在愛達電子、科王電器面前,海州市裏的二十多家碟機組裝實力都不是很強。最早的幾家廠子,組裝碟機的時間比科王還長一些,從貼牌做起,也逐步注冊自己的商标,但是他們沒有科王在資金、渠道資源上的優勢,沒有辦法短時間裏擴大規模、建立完成的銷售渠道。
但是不可否認,海州市前後兩次大規模的經銷商大會,這些組裝廠也受益匪淺。
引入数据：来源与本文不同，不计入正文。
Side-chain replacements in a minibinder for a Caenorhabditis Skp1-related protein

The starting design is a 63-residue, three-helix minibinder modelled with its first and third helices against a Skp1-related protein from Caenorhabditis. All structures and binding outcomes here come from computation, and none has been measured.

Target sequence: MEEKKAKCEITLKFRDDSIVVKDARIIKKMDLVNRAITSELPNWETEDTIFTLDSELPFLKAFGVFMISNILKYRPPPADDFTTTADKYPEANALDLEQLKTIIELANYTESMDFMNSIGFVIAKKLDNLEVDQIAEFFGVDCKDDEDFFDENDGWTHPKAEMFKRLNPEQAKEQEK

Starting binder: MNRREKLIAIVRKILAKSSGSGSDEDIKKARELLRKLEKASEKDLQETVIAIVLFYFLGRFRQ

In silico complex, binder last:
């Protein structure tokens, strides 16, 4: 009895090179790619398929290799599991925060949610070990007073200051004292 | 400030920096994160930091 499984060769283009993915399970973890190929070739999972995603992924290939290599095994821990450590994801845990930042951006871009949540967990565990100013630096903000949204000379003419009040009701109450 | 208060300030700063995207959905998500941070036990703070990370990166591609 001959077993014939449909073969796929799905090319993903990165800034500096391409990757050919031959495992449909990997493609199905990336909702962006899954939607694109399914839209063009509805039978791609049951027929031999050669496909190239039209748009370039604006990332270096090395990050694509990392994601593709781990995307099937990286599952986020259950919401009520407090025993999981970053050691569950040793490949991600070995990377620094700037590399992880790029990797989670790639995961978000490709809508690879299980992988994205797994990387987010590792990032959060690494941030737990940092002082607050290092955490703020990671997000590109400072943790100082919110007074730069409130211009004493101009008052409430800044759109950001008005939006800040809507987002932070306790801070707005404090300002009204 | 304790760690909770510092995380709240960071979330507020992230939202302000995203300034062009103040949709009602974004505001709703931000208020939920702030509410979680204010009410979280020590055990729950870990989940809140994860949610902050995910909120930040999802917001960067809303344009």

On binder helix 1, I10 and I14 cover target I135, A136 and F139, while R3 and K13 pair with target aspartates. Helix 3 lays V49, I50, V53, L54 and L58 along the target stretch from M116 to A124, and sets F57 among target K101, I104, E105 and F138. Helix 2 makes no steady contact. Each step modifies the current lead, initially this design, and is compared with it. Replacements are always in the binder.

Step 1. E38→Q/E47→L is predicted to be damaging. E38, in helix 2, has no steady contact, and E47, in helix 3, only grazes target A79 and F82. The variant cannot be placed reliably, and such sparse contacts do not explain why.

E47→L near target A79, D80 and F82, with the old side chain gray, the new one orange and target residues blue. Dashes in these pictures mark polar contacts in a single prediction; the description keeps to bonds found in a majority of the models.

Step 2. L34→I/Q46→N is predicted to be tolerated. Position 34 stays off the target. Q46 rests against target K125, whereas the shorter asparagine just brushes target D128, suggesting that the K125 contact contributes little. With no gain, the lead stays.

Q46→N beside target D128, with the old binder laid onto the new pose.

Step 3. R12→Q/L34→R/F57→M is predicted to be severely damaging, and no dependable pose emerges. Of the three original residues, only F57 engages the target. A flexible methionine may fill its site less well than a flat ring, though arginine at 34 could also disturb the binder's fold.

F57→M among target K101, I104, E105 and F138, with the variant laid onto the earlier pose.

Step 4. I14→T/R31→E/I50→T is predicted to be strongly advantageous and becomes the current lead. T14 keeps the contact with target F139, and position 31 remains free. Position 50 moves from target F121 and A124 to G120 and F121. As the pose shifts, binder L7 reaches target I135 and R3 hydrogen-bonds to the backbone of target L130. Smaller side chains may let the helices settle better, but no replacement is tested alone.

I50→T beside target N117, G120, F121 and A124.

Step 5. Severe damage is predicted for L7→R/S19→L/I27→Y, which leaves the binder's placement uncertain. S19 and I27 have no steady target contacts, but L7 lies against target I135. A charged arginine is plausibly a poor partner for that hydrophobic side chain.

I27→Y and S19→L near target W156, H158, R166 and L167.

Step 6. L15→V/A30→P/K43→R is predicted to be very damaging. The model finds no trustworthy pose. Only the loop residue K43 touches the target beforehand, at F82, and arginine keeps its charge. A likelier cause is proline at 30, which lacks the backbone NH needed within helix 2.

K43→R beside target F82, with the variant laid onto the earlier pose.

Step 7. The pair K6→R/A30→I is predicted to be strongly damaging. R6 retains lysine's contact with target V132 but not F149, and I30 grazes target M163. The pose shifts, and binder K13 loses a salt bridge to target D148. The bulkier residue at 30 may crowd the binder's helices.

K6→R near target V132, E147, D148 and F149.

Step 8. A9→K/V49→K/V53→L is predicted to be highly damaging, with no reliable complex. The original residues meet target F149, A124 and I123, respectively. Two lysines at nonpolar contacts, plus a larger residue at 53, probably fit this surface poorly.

并非所有趕到海州來的電器經銷商都有資格成爲愛達、科王的代理渠道商,高昂的保證金就是一道門檻,海州那些中小規模的碟機廠就成爲他們的替代選擇;這就解決了那些中小碟機企業的銷售渠道問題,促進了這些中小碟機企業的銷量。
九六年十二月份,愛達電子的碟機銷量保持在二十三萬台,科王的碟機銷量增漲到六萬台,其他中小碟機企業的銷量總和差不多有三萬台左右,增漲速度非常快。
這些中小碟機企業在營銷上的成本要遠遠低于科王,比愛達電子也要低許多,即使在制造成本上要高一些,那所能獲得的利潤也相當的豐厚,銷量的增漲,就給他們帶來相對充足的資金用于産能擴張與品牌擴張。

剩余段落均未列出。